Lincoln is a fast-paced, light, two-player, card-driven strategy wargame set in the American Civil War that allows you to re-fight the entire American Civil War at a strategic level in under two hours.

Game play uses point-to-point movement and area control, hidden army strengths, and decks of cards providing the command choices and luck; there are no dice. The Union and Confederate players each have their own card decks, reflecting the relative strengths and weaknesses of both sides. The Union player must do all the running to win the game by the time they have cycled through the Union card deck for the third time, having accumulated the required amount of victory points by capturing Confederate controlled areas, as well as squeezing the Confederate player with a naval blockade. The Confederate player must hold on and thwart the North's victory ambitions to win!

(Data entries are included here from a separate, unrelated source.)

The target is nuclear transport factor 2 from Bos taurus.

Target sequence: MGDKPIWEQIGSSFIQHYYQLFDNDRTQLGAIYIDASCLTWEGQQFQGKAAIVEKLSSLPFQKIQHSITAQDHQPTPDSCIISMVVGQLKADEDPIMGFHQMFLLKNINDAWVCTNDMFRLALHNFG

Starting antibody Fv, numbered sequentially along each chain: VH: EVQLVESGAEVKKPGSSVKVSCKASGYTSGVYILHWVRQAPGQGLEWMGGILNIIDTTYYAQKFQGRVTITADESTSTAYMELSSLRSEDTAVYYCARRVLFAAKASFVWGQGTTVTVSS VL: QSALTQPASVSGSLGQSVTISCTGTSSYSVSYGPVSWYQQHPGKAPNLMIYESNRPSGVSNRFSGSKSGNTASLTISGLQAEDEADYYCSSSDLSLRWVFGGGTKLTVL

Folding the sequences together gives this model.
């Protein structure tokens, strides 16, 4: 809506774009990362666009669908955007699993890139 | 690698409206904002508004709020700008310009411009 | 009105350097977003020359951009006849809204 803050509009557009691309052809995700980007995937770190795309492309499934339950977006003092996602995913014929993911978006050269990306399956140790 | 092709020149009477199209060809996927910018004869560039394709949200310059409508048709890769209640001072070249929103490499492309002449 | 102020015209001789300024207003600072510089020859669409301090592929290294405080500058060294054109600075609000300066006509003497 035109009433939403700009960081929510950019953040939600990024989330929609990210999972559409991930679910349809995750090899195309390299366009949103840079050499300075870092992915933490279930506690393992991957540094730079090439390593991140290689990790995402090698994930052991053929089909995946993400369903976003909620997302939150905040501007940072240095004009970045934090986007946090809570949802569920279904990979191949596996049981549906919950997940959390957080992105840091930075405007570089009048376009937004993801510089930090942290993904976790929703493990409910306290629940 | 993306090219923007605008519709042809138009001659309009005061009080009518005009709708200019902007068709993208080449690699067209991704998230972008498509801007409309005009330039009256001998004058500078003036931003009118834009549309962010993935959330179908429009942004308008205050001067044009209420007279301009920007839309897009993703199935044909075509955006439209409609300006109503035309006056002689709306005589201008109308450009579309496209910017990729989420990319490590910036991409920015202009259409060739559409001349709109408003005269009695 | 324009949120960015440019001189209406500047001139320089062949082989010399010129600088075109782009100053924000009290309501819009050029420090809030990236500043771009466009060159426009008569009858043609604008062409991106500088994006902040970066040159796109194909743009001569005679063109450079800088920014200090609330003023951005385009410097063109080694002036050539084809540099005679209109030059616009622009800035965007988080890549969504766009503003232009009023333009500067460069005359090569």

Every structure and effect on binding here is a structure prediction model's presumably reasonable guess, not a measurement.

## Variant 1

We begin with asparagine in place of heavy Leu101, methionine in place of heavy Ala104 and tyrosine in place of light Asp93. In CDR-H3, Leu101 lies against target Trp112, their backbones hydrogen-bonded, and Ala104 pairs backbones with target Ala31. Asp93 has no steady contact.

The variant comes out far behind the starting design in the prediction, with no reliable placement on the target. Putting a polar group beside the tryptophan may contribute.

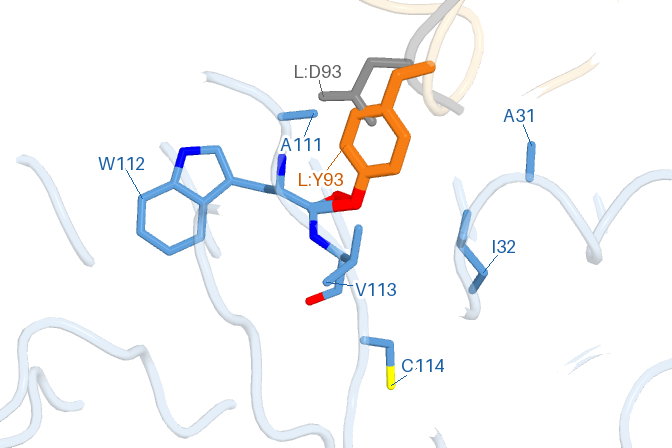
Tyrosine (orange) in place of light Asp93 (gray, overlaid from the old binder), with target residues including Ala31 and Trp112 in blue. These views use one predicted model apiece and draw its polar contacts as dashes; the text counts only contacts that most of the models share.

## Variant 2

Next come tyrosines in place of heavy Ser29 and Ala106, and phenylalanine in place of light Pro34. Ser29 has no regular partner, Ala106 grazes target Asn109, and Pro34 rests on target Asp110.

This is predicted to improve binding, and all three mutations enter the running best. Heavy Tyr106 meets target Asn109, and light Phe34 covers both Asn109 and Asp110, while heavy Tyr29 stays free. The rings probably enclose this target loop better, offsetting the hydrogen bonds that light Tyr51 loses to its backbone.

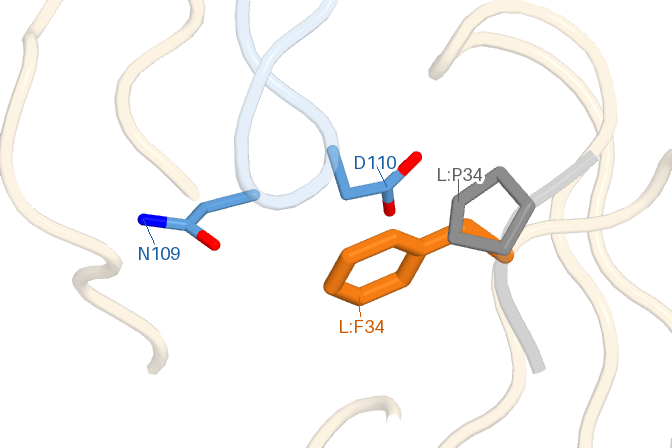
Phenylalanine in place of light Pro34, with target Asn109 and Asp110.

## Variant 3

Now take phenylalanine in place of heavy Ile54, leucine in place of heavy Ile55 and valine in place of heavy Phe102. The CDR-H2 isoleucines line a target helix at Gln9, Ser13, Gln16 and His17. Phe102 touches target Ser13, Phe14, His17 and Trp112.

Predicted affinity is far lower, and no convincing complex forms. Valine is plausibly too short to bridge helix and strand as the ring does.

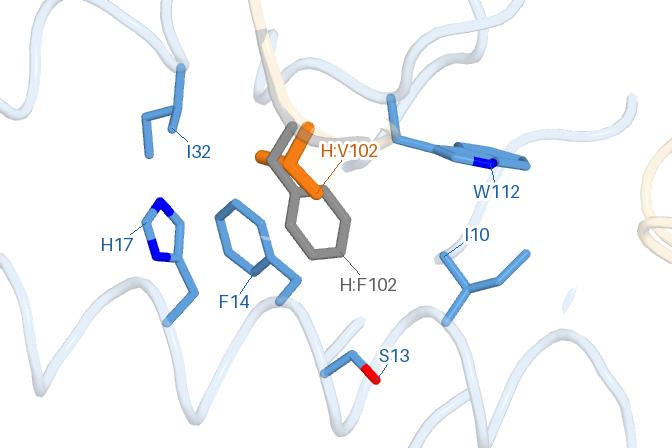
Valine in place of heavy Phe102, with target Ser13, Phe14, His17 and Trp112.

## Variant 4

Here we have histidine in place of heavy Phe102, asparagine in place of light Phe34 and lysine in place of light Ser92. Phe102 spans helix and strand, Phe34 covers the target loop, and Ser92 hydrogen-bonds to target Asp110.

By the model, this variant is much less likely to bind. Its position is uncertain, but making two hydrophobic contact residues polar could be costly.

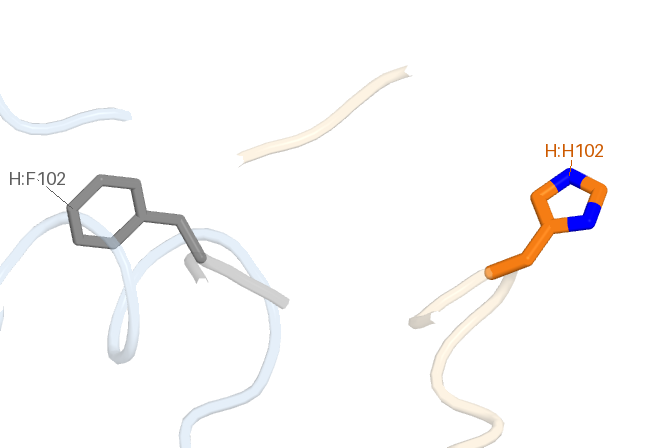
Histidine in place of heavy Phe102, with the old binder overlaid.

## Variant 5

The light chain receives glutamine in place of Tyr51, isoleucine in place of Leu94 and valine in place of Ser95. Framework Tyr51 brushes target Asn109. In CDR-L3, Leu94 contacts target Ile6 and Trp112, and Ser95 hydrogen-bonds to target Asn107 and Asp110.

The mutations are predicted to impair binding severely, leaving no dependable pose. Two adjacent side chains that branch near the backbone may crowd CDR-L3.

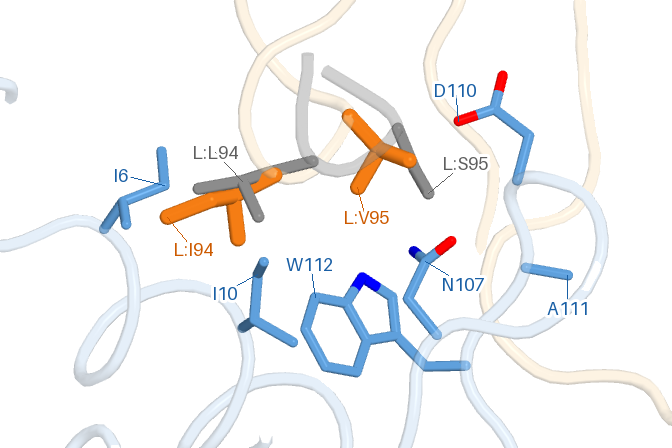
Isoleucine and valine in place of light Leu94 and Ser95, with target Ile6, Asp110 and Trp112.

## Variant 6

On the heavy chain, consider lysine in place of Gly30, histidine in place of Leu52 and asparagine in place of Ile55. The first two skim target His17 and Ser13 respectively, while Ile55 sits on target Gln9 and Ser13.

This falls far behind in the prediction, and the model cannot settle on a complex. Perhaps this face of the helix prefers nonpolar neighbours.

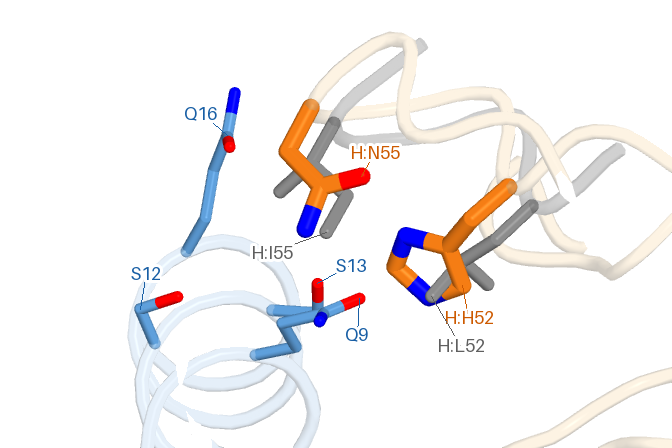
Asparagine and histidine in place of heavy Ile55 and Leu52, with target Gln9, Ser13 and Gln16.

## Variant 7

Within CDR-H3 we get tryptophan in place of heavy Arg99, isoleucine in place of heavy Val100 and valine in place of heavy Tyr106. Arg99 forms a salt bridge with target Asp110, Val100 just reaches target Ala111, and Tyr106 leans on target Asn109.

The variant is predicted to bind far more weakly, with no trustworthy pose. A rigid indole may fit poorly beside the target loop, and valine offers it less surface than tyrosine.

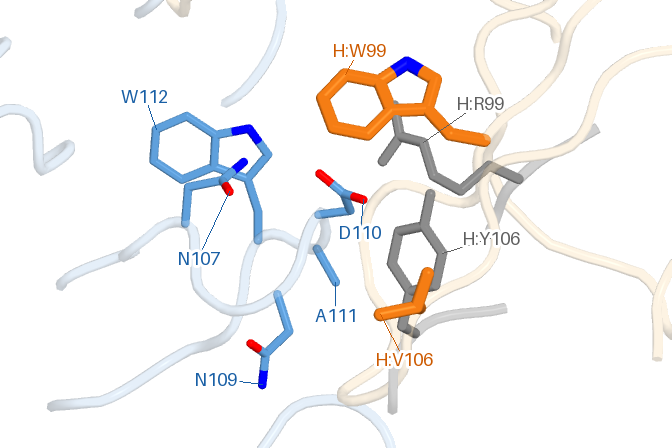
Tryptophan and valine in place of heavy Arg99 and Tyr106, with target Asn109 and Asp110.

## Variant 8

Each time the decks are cycled, the Union player adds some better quality cards, becoming stronger as the game progresses, where as the Confederate player adds lower quality cards, becoming weaker. The underlying game mechanism is one of "deck destruction" rather than the more normal deck-building.

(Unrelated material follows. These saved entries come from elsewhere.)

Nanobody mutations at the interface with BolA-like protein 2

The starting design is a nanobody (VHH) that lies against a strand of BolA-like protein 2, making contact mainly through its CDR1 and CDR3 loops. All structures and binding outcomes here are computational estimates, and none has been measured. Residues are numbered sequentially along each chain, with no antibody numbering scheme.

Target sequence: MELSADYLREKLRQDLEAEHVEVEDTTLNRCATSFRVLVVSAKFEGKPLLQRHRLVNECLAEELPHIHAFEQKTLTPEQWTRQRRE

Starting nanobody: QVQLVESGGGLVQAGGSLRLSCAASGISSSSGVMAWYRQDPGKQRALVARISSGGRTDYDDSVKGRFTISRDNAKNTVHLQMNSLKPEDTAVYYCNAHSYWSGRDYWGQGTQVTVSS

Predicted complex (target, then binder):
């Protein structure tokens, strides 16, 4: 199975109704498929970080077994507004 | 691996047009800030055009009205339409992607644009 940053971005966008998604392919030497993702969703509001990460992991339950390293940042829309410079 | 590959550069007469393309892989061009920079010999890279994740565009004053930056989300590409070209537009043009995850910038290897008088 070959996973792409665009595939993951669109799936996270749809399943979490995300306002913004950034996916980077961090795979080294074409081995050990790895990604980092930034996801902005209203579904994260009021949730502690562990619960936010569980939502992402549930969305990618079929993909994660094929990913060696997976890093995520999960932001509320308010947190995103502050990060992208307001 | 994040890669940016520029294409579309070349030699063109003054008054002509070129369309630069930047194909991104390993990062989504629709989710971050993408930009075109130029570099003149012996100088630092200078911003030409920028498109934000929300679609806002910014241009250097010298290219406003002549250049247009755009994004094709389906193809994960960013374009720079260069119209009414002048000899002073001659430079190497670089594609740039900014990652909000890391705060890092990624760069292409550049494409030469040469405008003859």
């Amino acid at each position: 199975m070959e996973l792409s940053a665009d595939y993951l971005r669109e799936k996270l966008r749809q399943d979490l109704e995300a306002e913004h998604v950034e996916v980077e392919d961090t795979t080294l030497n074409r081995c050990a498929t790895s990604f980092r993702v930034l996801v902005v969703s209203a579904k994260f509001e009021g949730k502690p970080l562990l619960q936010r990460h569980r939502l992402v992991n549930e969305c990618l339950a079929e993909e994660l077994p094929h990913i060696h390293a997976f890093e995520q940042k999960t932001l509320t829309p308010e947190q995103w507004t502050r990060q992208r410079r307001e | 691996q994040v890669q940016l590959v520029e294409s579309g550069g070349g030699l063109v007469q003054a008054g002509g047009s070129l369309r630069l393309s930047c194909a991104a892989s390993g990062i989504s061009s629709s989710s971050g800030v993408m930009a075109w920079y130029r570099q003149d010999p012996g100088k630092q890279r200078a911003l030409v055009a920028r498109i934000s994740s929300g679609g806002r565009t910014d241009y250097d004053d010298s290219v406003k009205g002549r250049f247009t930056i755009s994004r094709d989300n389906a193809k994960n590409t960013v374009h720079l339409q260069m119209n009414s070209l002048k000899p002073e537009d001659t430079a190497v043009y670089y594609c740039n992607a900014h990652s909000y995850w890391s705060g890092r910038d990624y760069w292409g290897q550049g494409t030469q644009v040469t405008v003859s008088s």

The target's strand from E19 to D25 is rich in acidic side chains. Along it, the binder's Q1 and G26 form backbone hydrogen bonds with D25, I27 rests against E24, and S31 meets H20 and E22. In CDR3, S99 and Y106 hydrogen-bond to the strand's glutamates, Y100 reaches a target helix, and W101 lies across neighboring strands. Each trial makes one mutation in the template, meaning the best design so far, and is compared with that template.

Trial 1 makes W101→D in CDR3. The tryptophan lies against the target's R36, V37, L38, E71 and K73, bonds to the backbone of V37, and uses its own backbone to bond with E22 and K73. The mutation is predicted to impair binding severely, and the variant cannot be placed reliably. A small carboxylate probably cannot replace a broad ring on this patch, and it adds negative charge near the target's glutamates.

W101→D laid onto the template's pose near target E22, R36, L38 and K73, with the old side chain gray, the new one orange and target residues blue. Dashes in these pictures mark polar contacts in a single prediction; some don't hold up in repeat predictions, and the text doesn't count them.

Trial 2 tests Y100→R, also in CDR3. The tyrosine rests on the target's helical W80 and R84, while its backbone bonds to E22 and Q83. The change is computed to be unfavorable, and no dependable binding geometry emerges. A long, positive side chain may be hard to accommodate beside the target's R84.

Cards have multiple uses and can be recycled if used one way but during the course of the game you have to decide which cards are going to be permanently sacrificed from your deck cycle to allow you to build units.
IELLO has revealed that the next monster pack for King of Tokyo and King of New York will feature Anubis. No clues yet on this monster's release date or evolutionary powers beyond the ability to have a really wide stance.

Trade on the Tigris is a design by Geoff Engelstein and Ryan Sturm for 3-6 players that Tasty Minstrel Games plans to release before the end of 2018. What will you find in this 60-90-minute game?

The Tigris river winds through the cradle of civilization, providing food, water, and a means of transportation for trade and dissemination of ideas between the various cities and towns along the way.

In Trade on the Tigris, you are one of these cities. Each round, you gain development cards that provide new abilities, produce resources (in the form of cards), trade them with the other players, and turn in sets of these for profit (points). An inevitable side effect of this interaction with others is the sharing of philosophies. The primary religion and government of your city may be shaken to its very core as a result, and the ways in which you can develop the abilities of your city will change along with them.
• Designer Justin Oh posted a note on Facebook that he's developing ten new games for Gemblo, Inc. this year in addition to producing one game of his own, with some of the titles being educational games and "only" four or five of those games heading to SPIEL '18.

As with the Post Scriptum item above, this is partly a note to myself for the future, while also serving as a way to highlight what might be missing from the BGG database should any Korean gamer be interested in submitting titles for Geekgold!